Case outcome updates

Since the onset of the COVID-19 epidemic, I have been retained by several clients, who either own and/or operate small businesses, to attempt to negotiate settlements with their small businesses’ major secured creditor. My negotiations with these secured creditors have, almost universally, been both surprisingly easier and yielded better results than with our clients’ unsecured creditors during the same time period. I find that most secured creditors are willing to forgive most of, if not the entire, balance owed, as long as our clients act in good faith to protect and, if required, return the collateral securing their loans. Perhaps the COVID-19 crisis has something to do with this, but I’ve noticed that since the onset of the COVID-19 epidemic, I have seen no such willingness from our clients’ unsecured creditors and/or their attorneys to quickly forgive large percentage of our clients’ unsecured debt balances.

Taxi medallion loans

Nowhere has this been more evident than with several of our clients who have retained my services to negotiate settlements of their Taxi Medallion loans which usually have balances in the low to upper six (6) figures. All of these loans were significantly in arrears when I’ve been retained. In order to legally operate a taxi in New York City, Newark New Jersey, New York metropolitan area airports, and probably many other locations, the owner of the taxi must have a valid license issued by the governing municipal authority, known as a taxi medallion. These medallions can be very expensive and probably more often than not the owners take out what is known as a Taxi Medallion loan, the proceeds of which are used to purchase the Medallion.

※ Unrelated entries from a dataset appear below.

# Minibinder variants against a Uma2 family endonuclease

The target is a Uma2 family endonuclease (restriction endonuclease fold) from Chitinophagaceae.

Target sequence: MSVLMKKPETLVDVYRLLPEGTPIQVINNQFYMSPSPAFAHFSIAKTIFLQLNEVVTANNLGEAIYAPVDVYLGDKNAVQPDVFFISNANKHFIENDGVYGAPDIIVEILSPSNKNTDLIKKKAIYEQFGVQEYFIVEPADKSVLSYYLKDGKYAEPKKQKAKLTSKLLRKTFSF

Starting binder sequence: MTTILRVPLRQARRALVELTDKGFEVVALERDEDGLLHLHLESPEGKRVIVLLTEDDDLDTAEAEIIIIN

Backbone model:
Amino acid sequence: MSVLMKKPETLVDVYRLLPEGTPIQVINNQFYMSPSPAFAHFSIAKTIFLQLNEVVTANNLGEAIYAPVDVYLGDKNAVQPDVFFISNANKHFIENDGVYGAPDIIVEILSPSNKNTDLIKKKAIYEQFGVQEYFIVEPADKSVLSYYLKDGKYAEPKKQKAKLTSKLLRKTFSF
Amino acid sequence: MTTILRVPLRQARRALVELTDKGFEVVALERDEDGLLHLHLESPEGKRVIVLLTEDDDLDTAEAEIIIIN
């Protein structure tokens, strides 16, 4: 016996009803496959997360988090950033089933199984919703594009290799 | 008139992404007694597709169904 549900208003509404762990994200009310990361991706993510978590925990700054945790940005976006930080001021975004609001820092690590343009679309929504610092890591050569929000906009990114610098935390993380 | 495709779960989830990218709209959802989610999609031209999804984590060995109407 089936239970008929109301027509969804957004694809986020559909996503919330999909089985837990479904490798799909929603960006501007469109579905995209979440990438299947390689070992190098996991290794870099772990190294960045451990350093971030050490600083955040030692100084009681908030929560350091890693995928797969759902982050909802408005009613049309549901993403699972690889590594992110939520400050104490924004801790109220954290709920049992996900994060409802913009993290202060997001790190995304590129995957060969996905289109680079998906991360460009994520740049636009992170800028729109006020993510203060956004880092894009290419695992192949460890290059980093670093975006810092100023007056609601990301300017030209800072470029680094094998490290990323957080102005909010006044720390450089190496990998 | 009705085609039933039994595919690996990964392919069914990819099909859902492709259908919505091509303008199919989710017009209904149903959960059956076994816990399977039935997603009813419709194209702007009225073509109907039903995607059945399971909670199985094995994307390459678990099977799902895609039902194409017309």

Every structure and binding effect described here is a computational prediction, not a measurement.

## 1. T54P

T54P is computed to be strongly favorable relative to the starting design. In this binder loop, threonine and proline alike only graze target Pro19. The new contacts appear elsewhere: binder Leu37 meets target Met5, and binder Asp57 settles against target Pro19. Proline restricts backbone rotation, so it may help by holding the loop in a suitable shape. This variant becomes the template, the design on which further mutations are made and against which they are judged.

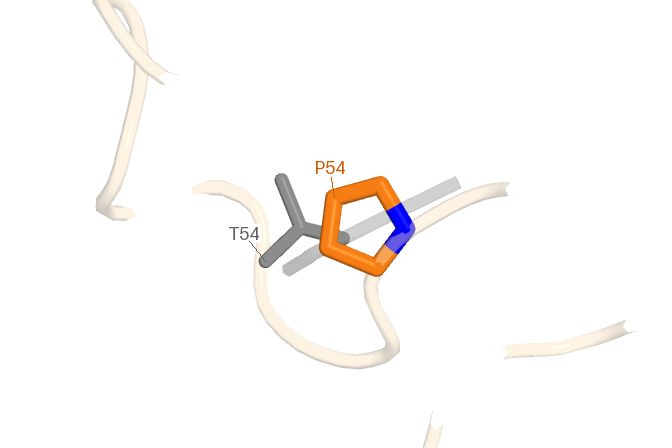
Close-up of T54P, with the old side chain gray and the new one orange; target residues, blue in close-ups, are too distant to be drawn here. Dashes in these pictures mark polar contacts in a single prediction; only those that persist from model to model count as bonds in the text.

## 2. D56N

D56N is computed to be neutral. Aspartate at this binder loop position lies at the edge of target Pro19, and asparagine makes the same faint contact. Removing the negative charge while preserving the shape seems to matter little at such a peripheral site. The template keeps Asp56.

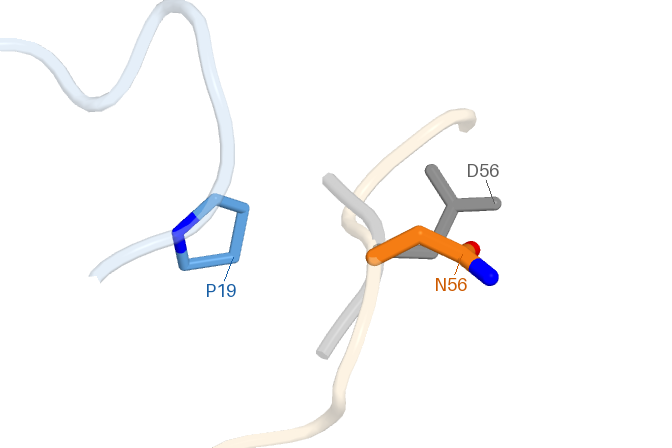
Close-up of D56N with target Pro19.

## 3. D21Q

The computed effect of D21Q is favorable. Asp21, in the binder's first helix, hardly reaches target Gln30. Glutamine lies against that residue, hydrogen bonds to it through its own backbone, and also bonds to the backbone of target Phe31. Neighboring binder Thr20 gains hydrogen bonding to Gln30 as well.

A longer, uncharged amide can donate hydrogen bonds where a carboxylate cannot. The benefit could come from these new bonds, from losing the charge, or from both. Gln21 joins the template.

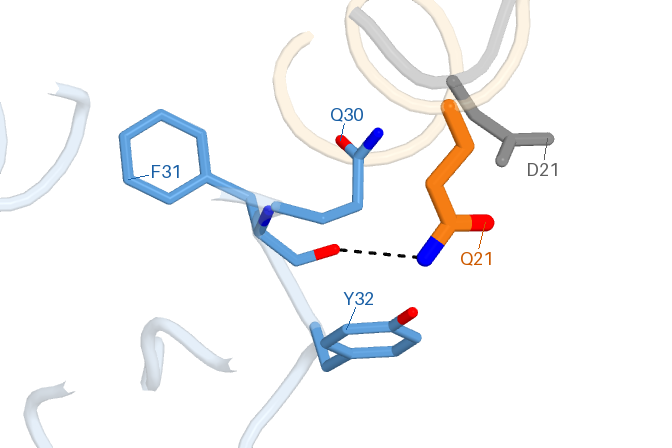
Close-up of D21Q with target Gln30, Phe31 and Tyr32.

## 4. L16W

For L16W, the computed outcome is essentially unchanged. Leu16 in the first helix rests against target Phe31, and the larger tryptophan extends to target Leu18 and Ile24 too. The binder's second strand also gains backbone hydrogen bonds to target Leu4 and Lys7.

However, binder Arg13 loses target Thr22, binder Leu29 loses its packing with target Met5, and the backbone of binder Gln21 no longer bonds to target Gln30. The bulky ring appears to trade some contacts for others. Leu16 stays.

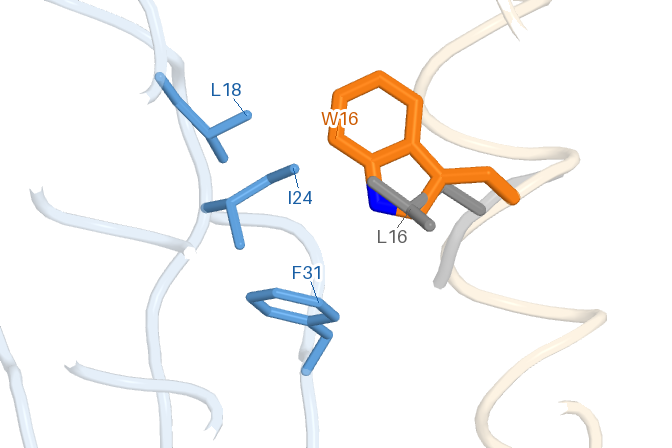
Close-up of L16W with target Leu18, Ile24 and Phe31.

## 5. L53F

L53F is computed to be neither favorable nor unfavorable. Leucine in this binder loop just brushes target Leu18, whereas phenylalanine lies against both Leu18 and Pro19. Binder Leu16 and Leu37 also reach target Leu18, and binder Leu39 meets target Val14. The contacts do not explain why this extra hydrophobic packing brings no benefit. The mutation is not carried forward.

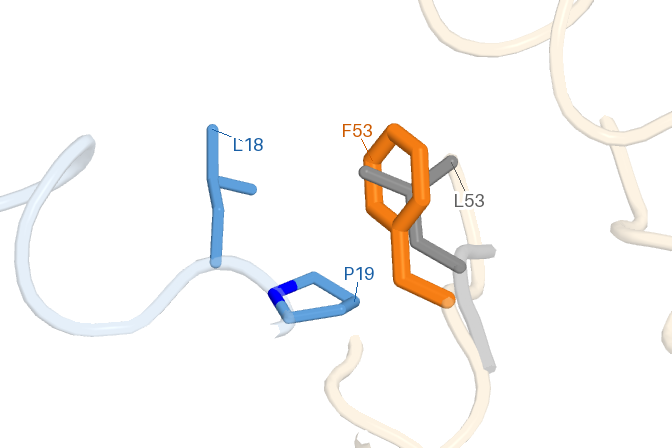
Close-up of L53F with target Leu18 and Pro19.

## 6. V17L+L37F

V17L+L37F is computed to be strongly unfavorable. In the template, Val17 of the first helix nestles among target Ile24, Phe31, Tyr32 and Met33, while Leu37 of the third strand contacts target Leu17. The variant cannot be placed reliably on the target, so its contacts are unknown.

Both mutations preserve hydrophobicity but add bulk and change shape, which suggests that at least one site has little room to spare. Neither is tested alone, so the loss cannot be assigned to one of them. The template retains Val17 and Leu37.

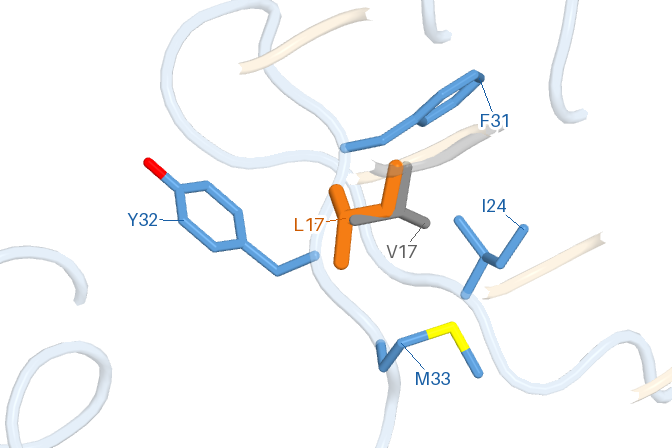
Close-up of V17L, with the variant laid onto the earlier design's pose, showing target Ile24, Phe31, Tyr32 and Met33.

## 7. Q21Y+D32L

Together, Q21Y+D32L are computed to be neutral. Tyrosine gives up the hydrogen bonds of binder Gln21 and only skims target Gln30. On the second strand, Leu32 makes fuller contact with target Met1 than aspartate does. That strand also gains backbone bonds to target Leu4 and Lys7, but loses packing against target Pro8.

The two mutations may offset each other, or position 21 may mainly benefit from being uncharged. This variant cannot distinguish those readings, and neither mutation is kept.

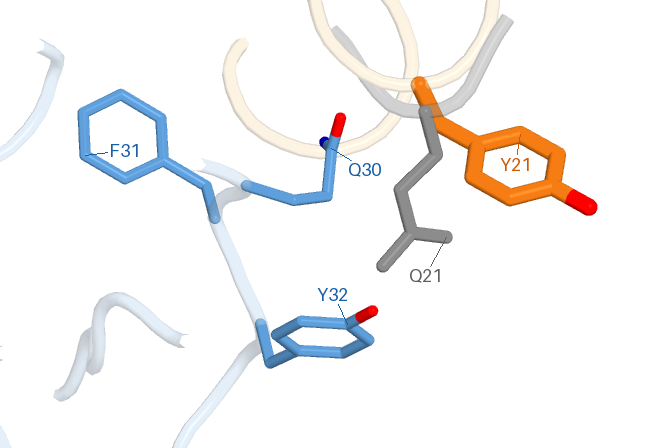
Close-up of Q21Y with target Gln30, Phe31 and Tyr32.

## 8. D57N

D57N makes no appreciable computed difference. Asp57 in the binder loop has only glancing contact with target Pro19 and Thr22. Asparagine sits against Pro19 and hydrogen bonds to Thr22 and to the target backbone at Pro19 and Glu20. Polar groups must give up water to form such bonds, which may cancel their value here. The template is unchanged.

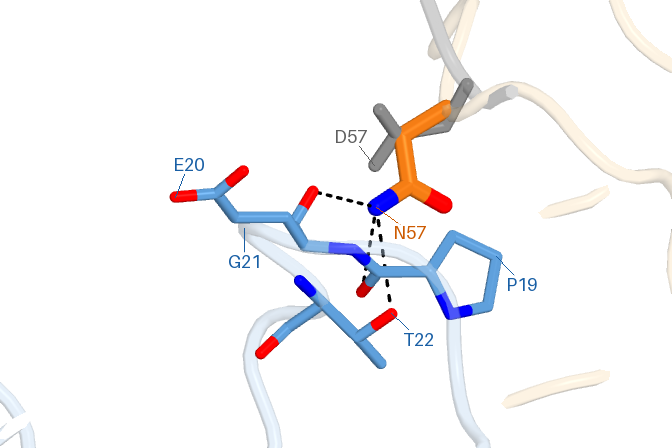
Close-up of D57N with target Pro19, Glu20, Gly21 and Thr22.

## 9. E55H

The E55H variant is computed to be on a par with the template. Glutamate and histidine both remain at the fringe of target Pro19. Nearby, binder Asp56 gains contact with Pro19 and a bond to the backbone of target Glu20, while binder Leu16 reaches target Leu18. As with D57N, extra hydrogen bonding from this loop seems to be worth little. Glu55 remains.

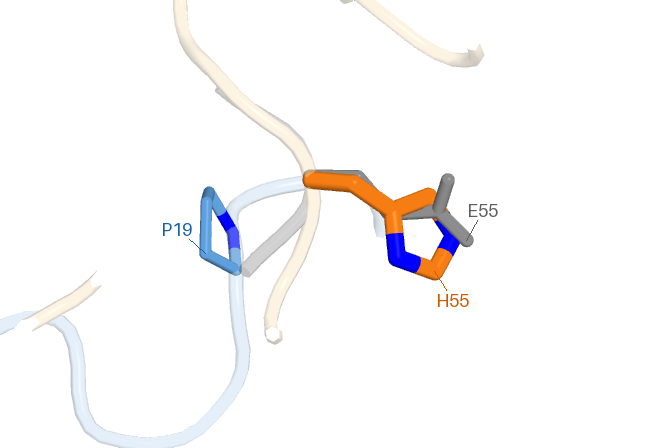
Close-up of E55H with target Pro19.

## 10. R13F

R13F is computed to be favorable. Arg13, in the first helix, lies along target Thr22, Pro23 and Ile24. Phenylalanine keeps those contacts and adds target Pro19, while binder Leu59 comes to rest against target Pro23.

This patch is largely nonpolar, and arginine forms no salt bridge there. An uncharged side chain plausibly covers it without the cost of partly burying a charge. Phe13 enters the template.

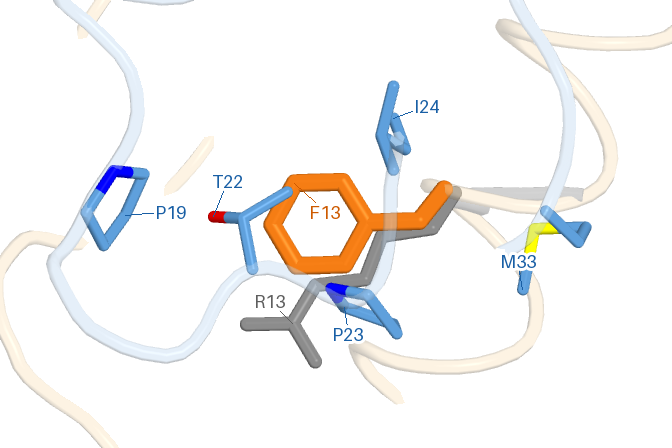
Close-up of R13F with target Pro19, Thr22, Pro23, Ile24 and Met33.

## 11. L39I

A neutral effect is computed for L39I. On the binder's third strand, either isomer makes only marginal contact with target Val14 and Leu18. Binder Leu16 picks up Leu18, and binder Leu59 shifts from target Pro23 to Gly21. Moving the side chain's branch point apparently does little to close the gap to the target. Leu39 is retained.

The taxi business has been hit hard during the COVID 19 epidemic and I have found that as long as the owner is willing to turn over the medallion and cooperate in good faith with his secured lender, the lender has been willing to forgive all or a substantial majority of the outstanding deficiency balance. There has almost always been a significant loan deficiency balance in every one of these cases for which I have been retained; the deficiency balance represents the entire loan balance owed by the debtor/our client, less the amount the secured lender is able to receive from its sale of its collateral/the FMV of the collateral (i.e., in all cases in which we have been retained, the fair market values (“FMV”) of the medallions are significantly less than the loan balances).

So far, secured taxi medallion lenders have universally been willing to accept the return of the collateral/the medallions without requiring our clients to turn over most, and sometimes any, of their savings to satisfy the deficiency balances. The same has not held true with most of our negotiations with our clients’ unsecured creditors during the same time period.